そして誰もテレビを見なくなる時


月間ユーザー数187万人


月間平均利用者ランキングでトップとなったキリンのホームページユーザーの話。前年対比17%の伸びとなっている(日経産業新聞1月17日)。これぐらいのユーザー数を集めているサイトは、もはや一つのメディアといっていい。もちろんまだまだアクセスユーザーには偏りがあるだろうから、ホームページがすぐにテレビCMに取って代わる、とまではいえないけれど。


しかし、たとえばキリンのホームページで人気を集めているのはレストラン情報やレシピ情報などだという。これがこれからの企業サイトの一つのあり方を示しているように思う。すなわち、価値の高いコンテンツを掲載することでアクセスを集め、ブランディングに役立てる。

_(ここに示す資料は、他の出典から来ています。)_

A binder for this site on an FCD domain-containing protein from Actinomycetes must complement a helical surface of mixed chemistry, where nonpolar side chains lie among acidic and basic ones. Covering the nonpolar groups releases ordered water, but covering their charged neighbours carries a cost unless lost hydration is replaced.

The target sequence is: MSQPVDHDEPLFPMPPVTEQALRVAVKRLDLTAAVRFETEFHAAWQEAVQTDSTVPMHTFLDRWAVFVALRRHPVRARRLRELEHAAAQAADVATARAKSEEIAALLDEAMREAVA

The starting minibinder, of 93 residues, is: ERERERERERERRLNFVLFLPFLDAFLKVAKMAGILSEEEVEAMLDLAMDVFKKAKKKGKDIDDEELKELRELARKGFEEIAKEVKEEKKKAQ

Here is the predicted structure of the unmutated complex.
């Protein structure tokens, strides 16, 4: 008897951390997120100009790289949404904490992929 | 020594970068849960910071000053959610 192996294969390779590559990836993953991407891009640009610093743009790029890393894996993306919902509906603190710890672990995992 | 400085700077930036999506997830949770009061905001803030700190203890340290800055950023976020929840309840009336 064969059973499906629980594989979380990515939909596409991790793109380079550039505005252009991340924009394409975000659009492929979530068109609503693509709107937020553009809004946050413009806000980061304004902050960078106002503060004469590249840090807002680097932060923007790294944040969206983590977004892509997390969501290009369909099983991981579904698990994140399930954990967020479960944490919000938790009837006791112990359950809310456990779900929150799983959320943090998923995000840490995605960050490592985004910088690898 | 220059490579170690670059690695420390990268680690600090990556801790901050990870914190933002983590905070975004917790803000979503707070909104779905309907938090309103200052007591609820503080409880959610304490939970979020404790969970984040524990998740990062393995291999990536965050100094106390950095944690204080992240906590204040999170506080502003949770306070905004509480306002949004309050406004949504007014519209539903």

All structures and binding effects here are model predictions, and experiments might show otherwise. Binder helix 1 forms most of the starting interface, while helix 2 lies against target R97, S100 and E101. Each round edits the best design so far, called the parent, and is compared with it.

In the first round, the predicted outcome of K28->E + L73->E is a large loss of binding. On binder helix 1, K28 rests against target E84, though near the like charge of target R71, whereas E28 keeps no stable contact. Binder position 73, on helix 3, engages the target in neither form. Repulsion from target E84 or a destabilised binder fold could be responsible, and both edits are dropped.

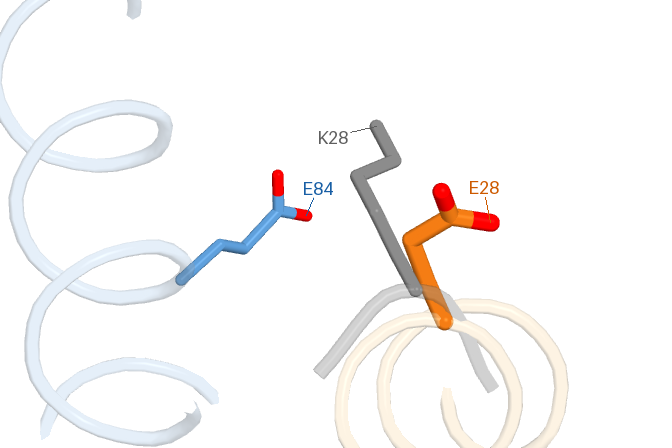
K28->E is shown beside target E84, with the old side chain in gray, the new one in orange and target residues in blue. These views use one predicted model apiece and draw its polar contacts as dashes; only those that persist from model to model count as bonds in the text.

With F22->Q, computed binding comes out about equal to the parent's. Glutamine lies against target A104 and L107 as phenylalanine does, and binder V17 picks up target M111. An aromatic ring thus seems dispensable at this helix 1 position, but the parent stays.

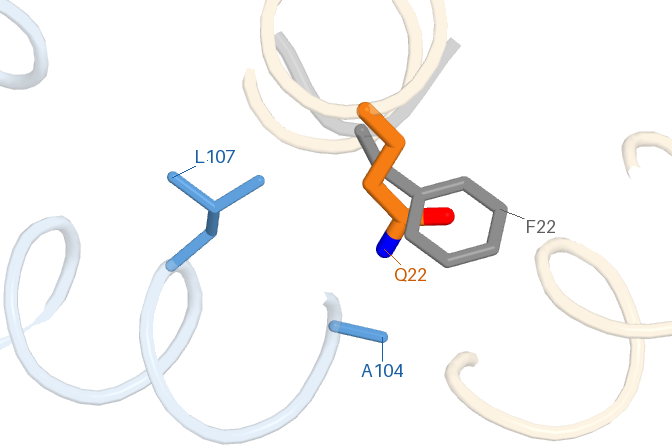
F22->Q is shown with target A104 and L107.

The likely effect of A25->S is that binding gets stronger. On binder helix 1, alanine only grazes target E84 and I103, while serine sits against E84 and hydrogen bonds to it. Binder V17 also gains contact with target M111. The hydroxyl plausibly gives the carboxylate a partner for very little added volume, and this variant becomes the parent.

いずれアクセス数の伸び、アクセスユーザーの構成によっては自社サイトを最強のメディアに育てるといった方向性だ。


同ランクで三位となった日産自動車では各車種ごとにユーザーボイスを掲載している。ざっとみた限りでは、お褒めの言葉集であり、乗り換え理由とかほかに検討した車との違いなども網羅されている。日産ファンにはなかなか楽しいページになっているわけでこれなどは一種のCGMといえるのだろう。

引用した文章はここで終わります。